Thoughts from November 4, 2015

... unless you have walked this journey of dementia/Alzheimer's you have no idea how ugly this disease is.

You have never seen your loved one pee and poop on themselves and not be able to clean it up.

You have never seen your loved one have absolutely no interest in life, not even a little tiny bit.

You have never seen your loved one not want to eat, beginning to lose weight.

Disappearing right in front of your eyes.

You have never seen your spouse, day in and day out, go make his mom dinner every night, while super exhausted from working all day, because she won't eat otherwise.

You have never seen your spouse be so giving of himself to ensure his mom is safe and well cared for, as best she can be.

You have never seen your spouse tossing and turning, worrying day in and day out for "that phone call" because you know it's coming. You just don't know when.

You have never seen your spouse be attentive to his mom's needs, even if it means cleaning up the crap - literally.

There are no easy answers with this disease, this mean disease. What are you to do if your loved one wants to sleep all the time? If the care people tell you that you need your mom to see the doctor to get hospice involved? No, hospice does not mean death is right around the corner, hospice is for support and palliative care. The only way, in this situation, to have hospice involved is by going through the system - that means a doctor's visit and a referral, a home visit by hospice to assess the situation.

Do you think this will be an easy conversation to have with your mom's husband, who really doesn't totally grasp the reality that is happening right in front of his eyes?

This is not an easy conversation to have on any level with anyone.
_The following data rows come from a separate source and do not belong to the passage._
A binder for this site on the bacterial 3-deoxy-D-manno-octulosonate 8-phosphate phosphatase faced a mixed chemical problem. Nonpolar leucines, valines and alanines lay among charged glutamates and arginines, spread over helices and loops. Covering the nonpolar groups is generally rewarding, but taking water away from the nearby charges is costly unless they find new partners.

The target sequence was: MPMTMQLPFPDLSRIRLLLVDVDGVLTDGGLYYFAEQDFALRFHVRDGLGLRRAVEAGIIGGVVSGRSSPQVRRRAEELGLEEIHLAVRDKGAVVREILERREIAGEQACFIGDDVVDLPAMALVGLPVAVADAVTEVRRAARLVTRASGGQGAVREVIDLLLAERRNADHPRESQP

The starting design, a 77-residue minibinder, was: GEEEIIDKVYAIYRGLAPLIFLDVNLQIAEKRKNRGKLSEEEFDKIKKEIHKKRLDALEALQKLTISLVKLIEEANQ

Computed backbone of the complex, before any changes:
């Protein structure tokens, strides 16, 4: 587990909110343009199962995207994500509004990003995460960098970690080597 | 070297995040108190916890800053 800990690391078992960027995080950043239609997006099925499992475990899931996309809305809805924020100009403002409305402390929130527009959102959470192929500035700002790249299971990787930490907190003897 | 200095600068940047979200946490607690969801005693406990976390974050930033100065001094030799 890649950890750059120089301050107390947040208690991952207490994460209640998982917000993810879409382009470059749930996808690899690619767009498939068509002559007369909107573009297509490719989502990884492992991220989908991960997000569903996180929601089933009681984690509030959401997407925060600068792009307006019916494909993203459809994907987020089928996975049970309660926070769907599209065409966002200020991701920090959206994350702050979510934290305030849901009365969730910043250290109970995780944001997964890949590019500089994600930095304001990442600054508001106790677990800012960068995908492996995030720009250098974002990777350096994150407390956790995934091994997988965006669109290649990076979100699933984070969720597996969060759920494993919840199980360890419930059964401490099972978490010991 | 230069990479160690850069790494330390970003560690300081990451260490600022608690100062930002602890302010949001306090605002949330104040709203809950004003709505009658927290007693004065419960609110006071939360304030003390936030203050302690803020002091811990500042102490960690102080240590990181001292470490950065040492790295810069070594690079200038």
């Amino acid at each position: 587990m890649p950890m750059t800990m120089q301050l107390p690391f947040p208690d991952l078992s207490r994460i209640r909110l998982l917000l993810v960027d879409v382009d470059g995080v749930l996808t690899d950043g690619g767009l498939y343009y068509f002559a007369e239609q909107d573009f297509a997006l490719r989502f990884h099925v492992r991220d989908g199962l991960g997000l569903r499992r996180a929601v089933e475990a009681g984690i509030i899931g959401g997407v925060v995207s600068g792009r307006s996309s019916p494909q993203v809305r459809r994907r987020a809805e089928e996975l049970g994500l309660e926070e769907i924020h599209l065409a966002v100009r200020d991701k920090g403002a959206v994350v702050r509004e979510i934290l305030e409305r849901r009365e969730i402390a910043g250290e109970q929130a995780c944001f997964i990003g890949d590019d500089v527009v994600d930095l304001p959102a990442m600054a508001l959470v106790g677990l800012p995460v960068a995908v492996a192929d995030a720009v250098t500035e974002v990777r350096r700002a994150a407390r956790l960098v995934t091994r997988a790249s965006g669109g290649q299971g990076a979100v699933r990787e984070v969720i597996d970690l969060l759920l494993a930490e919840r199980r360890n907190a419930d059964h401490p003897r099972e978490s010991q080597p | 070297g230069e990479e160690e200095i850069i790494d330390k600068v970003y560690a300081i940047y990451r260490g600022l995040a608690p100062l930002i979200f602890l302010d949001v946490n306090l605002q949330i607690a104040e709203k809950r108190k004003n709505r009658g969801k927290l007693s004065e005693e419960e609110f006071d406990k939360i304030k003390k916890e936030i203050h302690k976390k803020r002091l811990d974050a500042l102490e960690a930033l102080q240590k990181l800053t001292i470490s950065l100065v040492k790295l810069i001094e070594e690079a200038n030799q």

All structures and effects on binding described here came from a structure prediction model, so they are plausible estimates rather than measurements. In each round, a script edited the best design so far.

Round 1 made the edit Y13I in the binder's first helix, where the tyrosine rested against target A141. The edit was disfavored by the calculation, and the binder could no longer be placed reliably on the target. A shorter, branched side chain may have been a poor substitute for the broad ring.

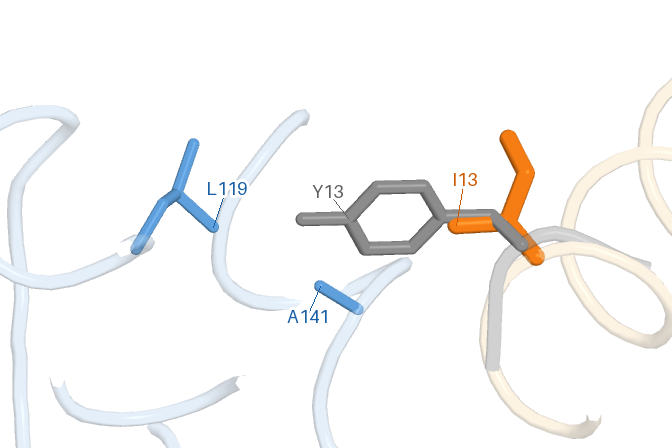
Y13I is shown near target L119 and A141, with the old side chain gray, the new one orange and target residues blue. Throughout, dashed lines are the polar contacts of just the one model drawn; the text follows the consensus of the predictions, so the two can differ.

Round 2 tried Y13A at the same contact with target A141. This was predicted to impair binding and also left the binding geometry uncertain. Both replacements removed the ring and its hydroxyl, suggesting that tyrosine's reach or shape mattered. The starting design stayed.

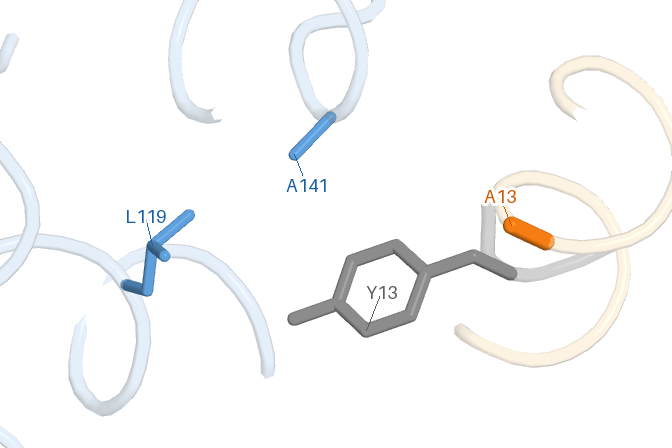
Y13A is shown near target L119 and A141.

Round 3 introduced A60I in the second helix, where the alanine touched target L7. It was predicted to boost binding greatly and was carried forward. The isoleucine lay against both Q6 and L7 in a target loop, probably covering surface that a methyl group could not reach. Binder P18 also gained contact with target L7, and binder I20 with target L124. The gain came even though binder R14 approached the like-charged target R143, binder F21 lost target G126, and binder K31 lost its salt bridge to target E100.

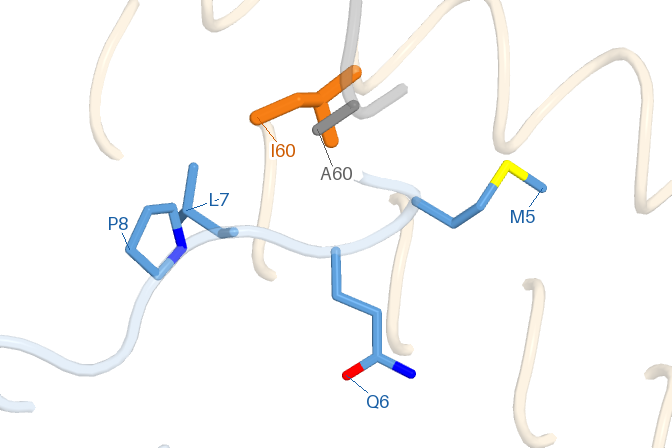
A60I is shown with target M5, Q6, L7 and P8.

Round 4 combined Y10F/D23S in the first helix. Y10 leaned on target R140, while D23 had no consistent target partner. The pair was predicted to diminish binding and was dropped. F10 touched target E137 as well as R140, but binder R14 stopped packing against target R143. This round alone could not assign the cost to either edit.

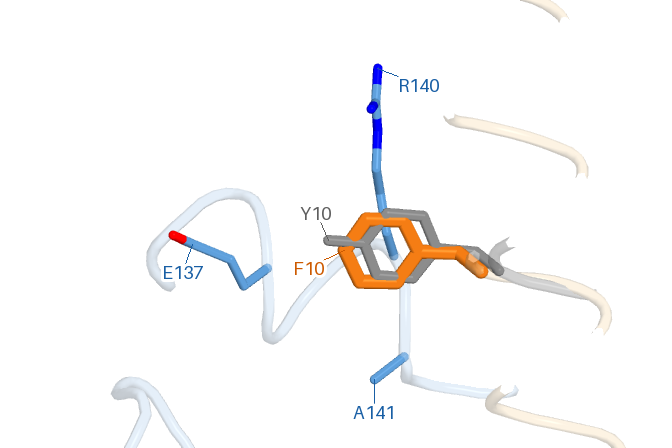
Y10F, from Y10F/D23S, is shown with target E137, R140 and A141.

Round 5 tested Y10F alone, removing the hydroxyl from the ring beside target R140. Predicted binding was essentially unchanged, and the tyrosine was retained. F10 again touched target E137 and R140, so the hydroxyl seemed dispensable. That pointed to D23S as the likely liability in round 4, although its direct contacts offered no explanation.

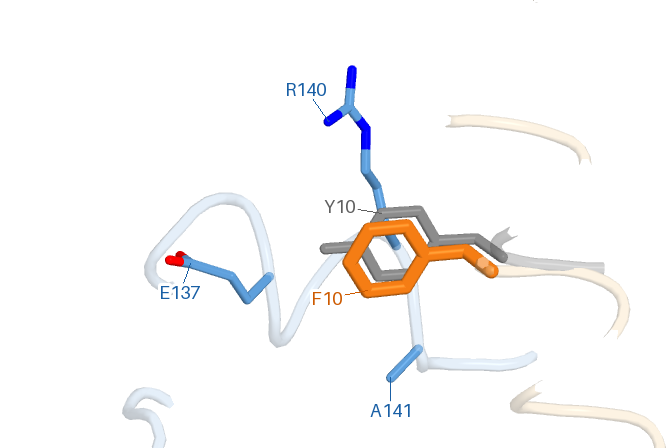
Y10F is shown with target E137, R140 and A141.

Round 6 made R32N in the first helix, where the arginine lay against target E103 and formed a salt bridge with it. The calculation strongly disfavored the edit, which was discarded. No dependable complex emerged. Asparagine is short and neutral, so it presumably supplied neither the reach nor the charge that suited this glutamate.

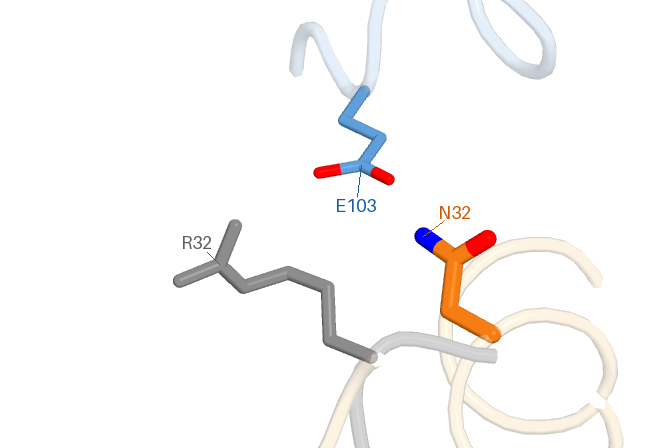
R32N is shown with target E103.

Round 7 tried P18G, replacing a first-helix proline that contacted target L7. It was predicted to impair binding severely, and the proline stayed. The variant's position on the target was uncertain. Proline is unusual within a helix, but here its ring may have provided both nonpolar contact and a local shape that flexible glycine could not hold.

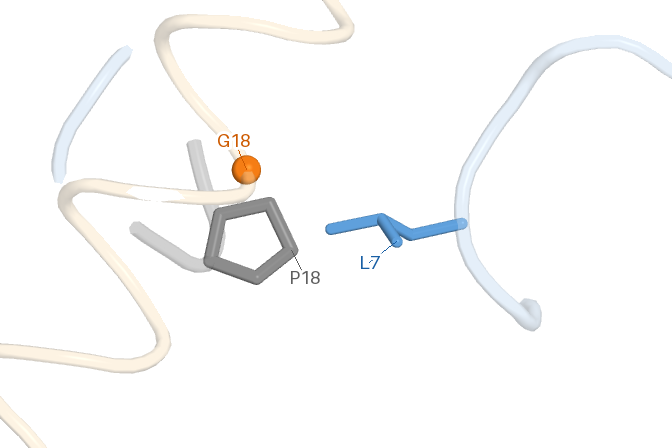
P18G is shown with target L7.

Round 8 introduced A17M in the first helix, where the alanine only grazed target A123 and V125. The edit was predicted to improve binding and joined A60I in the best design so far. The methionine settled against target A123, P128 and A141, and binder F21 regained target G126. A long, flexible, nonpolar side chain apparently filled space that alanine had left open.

The reality is death is the end. The reality is death is the ultimate peace. The reality is dementia/Alzheimer's is a slow death and you get to watch it happen, slowly, day by day, piece by piece.

It is enough to make you want to pull your hair out.

Being the family of an Alzheimer's individual - it is very isolative. Where do all your friends go? Do they just not know what to say or what to do? When all they really have to do is say - I am here for you, lean on me if you need to.

And what about family? Those that seem to care, yet they never ask, never.